Rothschild, on the other hand, argued that the NFT collection was a work of art – similar to Andy Warhol’s depiction of Campbell’s soup can – and therefore protected by the First Amendment under the Rogers v. Grimaldi test. This test dictates that artists may use trademarks in the titles of works of art so long as the title has some artistic relevance to the underlying work and is not explicitly misleading as to the source of the content of the work. However, the Court found that Rothschild’s use of the Birkin name and trade dress did not meet the requirements of the Rogers test, as it was not sufficiently relevant to the underlying work and was likely to be misleading as to the source of the content.

Another key factor in the Court’s decision was the question of whether NFTs as goods are legally related to their real-world counterparts. The Court found that digital handbags, such as those featured in the MetaBirkin collection, were legally related to the physical handbags, and that consumers were likely to associate the digital goods with the same source that produces the physical goods.

Must know for businesses and brands

The ruling is a win for businesses and brands looking to protect their rights in the Web3 market. The case provides a useful precedent in support of the argument that consumers can associate digital goods with physical goods to form the basis of a trademark infringement case. This is particularly true in the case of major luxury brands, such as Hermès, who own highly recognisable trademarks in their products; although it may be more difficult for lesser-known brands to justify the same argument.

The case also outlines the Courts’ willingness to strengthen brand owners’ right to control the use and enforce infringement of their trademarks in the metaverse. In doing so, it provides more clarity to NFT cases by showing that established trademark principles of confusion, goodwill and dilution can also be applied to the virtual world. Presumably, it will push NFT owners or other digital content creators in the virtual world to think twice about using protected brands or images in their own creations.

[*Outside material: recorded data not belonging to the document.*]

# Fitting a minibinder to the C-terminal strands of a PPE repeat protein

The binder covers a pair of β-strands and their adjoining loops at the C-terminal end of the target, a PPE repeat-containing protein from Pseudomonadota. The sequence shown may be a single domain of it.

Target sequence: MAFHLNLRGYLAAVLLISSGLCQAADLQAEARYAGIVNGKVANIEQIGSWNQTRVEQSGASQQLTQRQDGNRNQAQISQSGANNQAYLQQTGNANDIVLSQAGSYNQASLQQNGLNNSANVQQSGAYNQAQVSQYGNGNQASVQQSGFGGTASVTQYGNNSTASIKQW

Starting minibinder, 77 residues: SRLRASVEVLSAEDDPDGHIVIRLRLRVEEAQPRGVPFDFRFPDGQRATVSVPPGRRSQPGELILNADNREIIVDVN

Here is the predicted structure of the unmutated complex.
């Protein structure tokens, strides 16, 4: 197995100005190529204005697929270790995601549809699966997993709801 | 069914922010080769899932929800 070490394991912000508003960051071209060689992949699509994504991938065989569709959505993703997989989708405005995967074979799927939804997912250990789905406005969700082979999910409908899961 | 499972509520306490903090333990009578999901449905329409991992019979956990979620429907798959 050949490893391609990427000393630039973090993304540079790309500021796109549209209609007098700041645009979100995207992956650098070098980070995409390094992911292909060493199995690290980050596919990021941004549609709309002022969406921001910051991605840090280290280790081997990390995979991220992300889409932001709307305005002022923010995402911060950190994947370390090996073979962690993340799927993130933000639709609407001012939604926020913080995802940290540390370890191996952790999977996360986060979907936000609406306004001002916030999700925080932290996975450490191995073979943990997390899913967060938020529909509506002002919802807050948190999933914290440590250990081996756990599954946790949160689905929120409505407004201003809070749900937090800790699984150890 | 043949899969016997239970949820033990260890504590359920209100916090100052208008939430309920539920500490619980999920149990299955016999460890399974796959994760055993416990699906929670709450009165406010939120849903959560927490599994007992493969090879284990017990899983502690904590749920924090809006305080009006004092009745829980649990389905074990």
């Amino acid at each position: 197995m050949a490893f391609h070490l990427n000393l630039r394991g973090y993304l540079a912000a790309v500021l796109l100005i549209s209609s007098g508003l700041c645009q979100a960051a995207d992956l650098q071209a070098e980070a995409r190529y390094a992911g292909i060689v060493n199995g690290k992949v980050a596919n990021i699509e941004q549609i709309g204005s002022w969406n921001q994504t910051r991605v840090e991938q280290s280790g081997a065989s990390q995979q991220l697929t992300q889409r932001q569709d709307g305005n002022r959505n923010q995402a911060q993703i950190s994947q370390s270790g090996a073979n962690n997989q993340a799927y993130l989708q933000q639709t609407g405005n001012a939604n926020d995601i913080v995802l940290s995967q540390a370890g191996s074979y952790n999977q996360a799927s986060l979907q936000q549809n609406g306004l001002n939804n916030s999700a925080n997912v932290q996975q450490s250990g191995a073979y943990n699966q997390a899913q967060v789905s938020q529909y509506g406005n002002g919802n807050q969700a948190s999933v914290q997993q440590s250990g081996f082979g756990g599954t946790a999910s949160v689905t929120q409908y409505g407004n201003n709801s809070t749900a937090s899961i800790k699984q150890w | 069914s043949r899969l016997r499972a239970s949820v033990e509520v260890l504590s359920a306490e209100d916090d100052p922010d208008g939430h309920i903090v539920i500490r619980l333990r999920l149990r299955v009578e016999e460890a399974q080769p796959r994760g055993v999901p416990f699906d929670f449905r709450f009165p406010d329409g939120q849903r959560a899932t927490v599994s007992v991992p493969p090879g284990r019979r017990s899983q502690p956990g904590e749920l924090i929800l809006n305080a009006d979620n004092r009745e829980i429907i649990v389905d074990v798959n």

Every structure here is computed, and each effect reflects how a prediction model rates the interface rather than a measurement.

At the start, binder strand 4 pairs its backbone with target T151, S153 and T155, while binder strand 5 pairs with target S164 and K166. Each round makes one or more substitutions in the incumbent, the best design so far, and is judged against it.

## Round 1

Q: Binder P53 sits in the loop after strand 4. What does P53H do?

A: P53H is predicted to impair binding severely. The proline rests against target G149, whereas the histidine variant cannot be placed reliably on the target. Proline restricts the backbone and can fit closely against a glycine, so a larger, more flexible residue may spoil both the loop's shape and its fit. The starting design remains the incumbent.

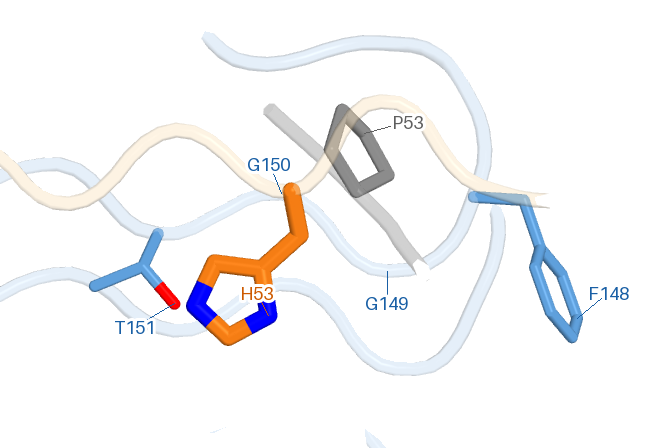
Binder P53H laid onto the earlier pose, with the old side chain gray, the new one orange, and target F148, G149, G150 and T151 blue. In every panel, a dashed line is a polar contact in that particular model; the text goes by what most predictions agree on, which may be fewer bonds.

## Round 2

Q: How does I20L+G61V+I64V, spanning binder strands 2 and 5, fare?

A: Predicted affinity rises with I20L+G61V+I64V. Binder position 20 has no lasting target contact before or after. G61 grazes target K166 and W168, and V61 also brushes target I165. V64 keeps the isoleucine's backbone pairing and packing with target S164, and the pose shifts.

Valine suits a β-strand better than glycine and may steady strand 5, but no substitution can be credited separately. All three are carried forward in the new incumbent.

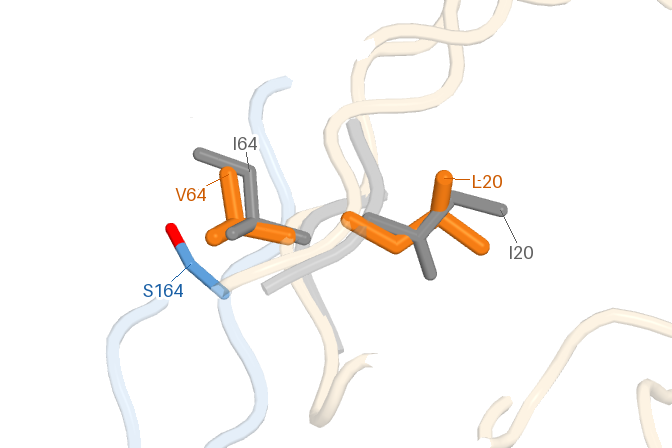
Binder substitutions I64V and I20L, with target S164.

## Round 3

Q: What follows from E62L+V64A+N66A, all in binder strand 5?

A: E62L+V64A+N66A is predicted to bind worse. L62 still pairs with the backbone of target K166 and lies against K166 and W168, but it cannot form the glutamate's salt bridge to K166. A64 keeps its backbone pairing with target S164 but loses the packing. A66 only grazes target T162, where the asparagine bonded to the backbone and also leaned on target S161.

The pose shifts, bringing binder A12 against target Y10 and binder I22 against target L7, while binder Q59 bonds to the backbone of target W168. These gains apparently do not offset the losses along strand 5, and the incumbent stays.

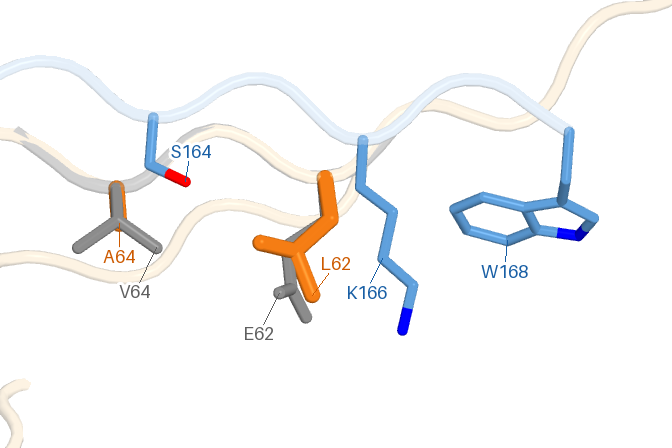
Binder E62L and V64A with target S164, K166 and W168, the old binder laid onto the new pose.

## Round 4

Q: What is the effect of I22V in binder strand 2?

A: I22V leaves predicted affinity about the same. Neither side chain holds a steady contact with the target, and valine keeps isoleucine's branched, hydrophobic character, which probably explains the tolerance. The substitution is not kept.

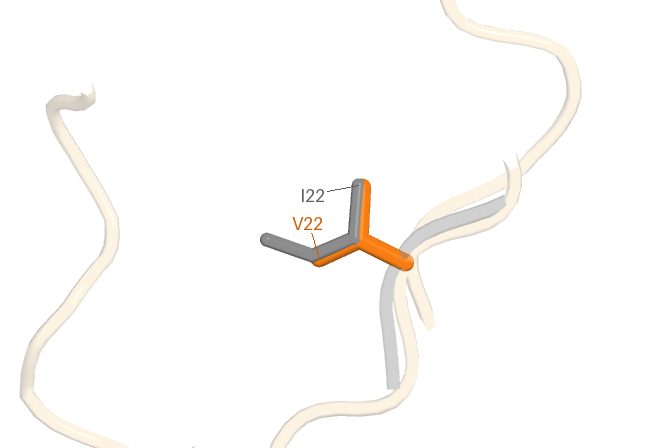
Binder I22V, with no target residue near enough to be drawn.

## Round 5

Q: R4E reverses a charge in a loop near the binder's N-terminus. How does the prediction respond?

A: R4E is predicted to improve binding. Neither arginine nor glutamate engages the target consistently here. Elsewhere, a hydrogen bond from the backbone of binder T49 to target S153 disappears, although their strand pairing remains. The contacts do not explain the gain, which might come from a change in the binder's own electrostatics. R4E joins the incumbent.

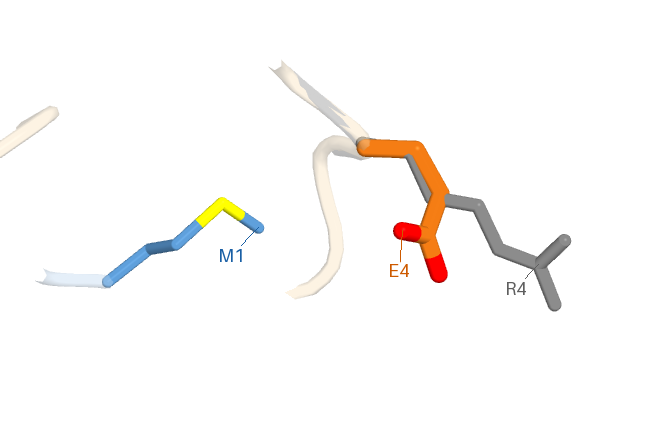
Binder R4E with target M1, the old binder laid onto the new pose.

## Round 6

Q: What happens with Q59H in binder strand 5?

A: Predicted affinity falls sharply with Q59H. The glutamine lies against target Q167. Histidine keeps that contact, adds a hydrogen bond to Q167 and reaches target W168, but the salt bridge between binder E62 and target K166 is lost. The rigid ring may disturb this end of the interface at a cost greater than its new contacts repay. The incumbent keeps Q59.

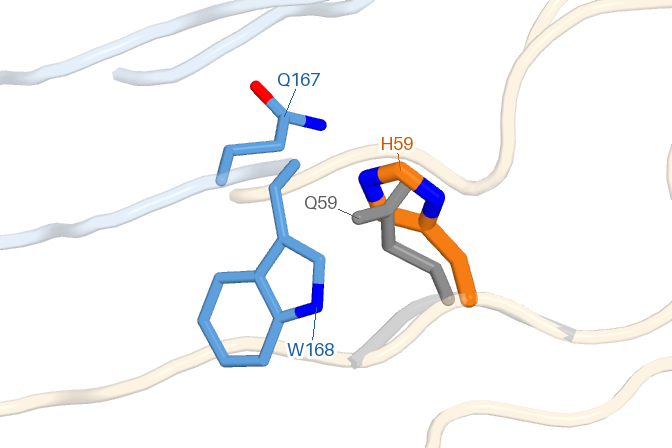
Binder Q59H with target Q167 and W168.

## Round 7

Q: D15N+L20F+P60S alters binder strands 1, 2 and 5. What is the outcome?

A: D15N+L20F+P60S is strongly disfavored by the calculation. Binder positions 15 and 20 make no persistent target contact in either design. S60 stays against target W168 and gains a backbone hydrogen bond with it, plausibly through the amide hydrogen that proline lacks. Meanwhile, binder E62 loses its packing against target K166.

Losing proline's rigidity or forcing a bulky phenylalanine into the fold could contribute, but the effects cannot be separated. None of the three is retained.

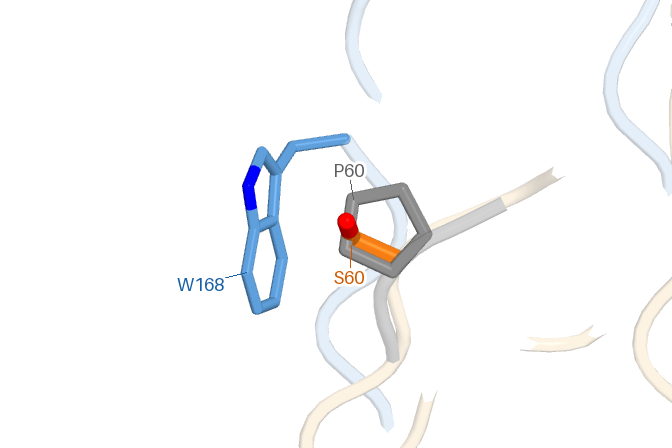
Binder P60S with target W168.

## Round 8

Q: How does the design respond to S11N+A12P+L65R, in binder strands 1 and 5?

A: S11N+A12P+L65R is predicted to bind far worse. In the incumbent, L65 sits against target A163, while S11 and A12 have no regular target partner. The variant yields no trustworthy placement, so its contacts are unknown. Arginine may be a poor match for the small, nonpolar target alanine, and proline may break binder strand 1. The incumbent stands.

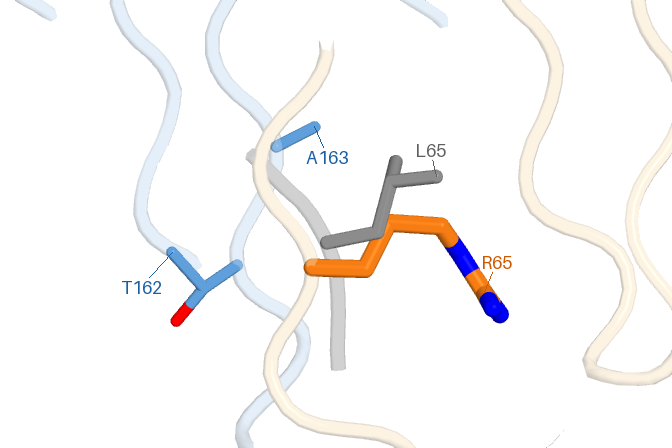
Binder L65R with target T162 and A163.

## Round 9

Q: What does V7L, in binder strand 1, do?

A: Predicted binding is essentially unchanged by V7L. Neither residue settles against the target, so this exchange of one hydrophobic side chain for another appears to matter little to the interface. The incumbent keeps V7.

The case also emphasises the importance of protecting intellectual property rights in the growing Web3 space. Large brands such as Formula One, Nike, McDonald’s have all included virtual goods and NFTs in their recent trademark applications to secure rights in this market. Nike has been particularly active in this space as it is also facing an NFT infringement case against StockX over the unauthorised minting of NFTs with Nike’s trademarks, Unsurprisingly, Hermès has also filed a trademark application in August 2022 that claims a long list of digital virtual goods, including digital collectibles and NFTs. This is a crucial strategy to safeguarding brands from infringement whilst cementing their rights in this new area, to capitalise on the growth of NFTs and the Web3 sector.

This trend towards virtual goods trademark applications has been steadily growing over the past few years. The EUIPO has announced that it is seeing a significant growth in EUTM applications related to NFTs and virtual goods. The 12th Edition of the Nice Classification includes the term ‘downloadable digital files authenticated by non-fungible tokens’ in Class 9. It is likely that a growing number of brands will following in the footsteps of industry leaders like Nike and Hermès to file their own trademarks in these categories to fight off any digital infringement.